## YOUR OBJECTIVE
Print the lines in the listing below starting at the line with "Trial 5. Binder" and ending at the line with "Trial 6. Binder", both included. Reproduce them exactly and omit every picture.

## MATERIAL FOR THIS TASK
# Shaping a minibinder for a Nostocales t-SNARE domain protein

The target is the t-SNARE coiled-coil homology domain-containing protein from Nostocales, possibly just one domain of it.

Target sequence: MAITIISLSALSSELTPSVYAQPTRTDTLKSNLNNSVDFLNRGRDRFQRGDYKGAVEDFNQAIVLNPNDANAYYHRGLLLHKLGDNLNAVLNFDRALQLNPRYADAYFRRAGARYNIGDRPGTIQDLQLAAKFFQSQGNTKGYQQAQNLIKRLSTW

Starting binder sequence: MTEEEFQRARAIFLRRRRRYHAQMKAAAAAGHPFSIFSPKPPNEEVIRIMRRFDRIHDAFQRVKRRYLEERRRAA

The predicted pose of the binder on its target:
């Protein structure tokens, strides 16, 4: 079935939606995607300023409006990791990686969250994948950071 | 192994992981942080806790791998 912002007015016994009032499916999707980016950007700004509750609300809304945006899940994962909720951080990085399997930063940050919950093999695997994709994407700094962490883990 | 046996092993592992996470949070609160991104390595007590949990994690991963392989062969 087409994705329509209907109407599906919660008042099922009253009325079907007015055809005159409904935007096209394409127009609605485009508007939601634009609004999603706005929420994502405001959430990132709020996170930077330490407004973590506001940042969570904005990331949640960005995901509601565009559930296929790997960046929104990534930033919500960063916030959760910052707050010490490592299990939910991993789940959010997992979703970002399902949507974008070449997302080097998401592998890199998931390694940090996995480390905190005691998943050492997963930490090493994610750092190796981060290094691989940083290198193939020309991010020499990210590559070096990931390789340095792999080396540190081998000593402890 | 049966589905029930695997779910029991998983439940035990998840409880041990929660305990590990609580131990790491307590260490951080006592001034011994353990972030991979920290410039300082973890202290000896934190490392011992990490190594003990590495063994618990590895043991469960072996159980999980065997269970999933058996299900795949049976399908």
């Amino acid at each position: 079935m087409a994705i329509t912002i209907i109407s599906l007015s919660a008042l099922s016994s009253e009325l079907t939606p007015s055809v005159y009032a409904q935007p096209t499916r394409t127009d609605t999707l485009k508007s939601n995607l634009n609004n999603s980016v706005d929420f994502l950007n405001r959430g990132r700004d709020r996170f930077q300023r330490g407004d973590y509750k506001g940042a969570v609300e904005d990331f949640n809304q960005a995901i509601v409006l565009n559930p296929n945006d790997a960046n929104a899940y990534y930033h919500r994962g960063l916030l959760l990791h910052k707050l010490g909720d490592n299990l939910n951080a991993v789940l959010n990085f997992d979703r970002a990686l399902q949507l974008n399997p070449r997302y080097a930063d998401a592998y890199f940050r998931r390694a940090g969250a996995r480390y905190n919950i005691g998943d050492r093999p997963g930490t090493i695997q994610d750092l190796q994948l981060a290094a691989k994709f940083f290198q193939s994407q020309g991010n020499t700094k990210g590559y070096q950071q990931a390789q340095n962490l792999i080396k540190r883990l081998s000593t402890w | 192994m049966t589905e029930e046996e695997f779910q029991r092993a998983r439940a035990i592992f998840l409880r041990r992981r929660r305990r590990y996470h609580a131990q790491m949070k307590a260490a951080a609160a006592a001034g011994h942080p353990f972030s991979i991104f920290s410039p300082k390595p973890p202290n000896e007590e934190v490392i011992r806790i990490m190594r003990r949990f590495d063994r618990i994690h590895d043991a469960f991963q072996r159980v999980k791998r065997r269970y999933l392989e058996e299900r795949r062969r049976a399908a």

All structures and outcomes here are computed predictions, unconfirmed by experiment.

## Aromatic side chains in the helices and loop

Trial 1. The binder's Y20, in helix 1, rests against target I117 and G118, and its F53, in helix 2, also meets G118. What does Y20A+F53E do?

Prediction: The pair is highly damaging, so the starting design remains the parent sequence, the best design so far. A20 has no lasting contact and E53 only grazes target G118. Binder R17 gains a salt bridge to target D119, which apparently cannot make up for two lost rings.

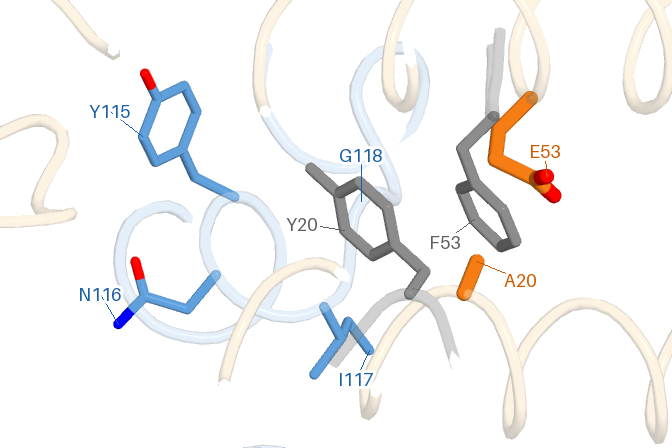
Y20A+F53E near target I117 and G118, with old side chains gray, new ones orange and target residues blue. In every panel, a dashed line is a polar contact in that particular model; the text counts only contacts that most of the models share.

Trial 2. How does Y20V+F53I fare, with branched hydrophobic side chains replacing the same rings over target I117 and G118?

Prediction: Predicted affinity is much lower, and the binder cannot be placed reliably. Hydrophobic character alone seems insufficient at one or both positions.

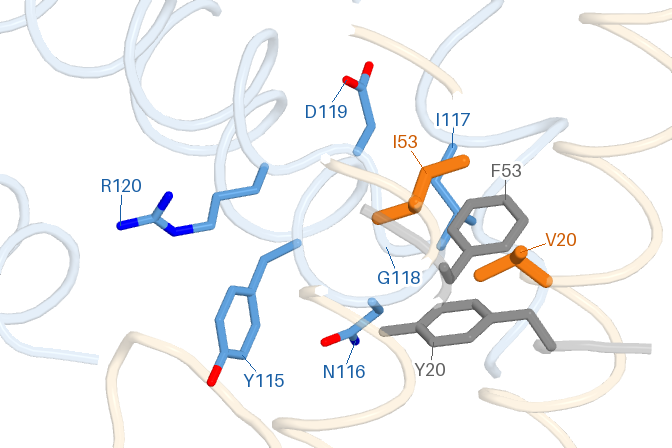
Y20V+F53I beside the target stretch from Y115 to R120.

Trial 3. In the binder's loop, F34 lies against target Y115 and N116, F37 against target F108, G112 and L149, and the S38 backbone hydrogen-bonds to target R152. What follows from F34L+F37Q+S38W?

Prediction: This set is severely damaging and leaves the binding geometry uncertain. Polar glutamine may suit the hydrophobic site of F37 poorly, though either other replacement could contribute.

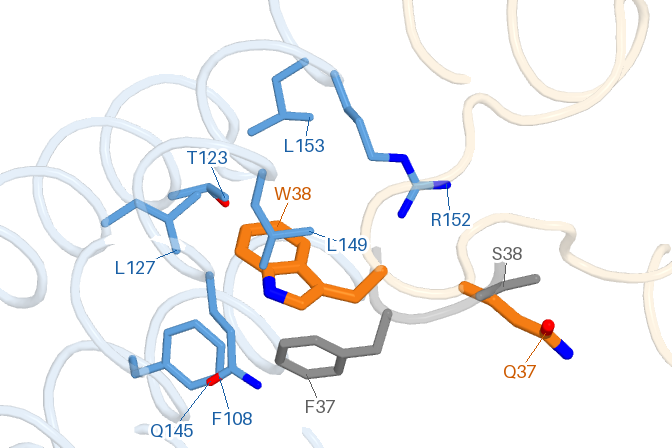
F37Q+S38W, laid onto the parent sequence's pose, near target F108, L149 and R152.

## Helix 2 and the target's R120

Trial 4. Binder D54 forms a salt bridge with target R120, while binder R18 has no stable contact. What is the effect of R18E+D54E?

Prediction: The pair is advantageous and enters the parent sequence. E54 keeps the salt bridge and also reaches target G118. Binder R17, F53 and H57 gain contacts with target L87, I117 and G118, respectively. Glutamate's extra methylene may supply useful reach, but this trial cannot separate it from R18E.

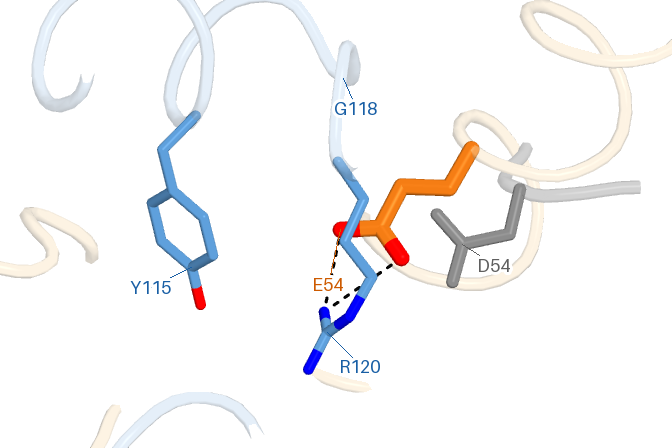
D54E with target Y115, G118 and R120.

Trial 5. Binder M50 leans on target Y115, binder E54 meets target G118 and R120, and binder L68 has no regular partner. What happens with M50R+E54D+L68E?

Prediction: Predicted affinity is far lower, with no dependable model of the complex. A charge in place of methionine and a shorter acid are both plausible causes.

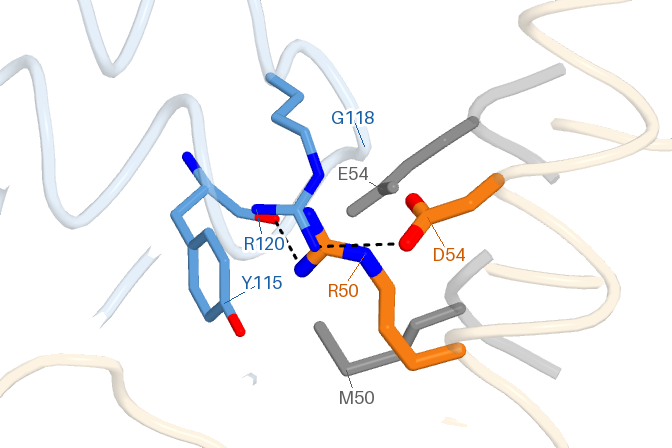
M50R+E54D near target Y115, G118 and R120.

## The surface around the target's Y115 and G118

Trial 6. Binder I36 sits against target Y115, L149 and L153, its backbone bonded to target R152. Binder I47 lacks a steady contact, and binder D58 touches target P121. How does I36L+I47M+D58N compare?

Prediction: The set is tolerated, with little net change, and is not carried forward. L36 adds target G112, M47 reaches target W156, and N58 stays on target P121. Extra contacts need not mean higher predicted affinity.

## OUTPUT FOR THIS TASK
Trial 5. Binder M50 leans on target Y115, binder E54 meets target G118 and R120, and binder L68 has no regular partner. What happens with M50R+E54D+L68E?

Prediction: Predicted affinity is far lower, with no dependable model of the complex. A charge in place of methionine and a shorter acid are both plausible causes.

M50R+E54D near target Y115, G118 and R120.

## The surface around the target's Y115 and G118

Trial 6. Binder I36 sits against target Y115, L149 and L153, its backbone bonded to target R152. Binder I47 lacks a steady contact, and binder D58 touches target P121. How does I36L+I47M+D58N compare?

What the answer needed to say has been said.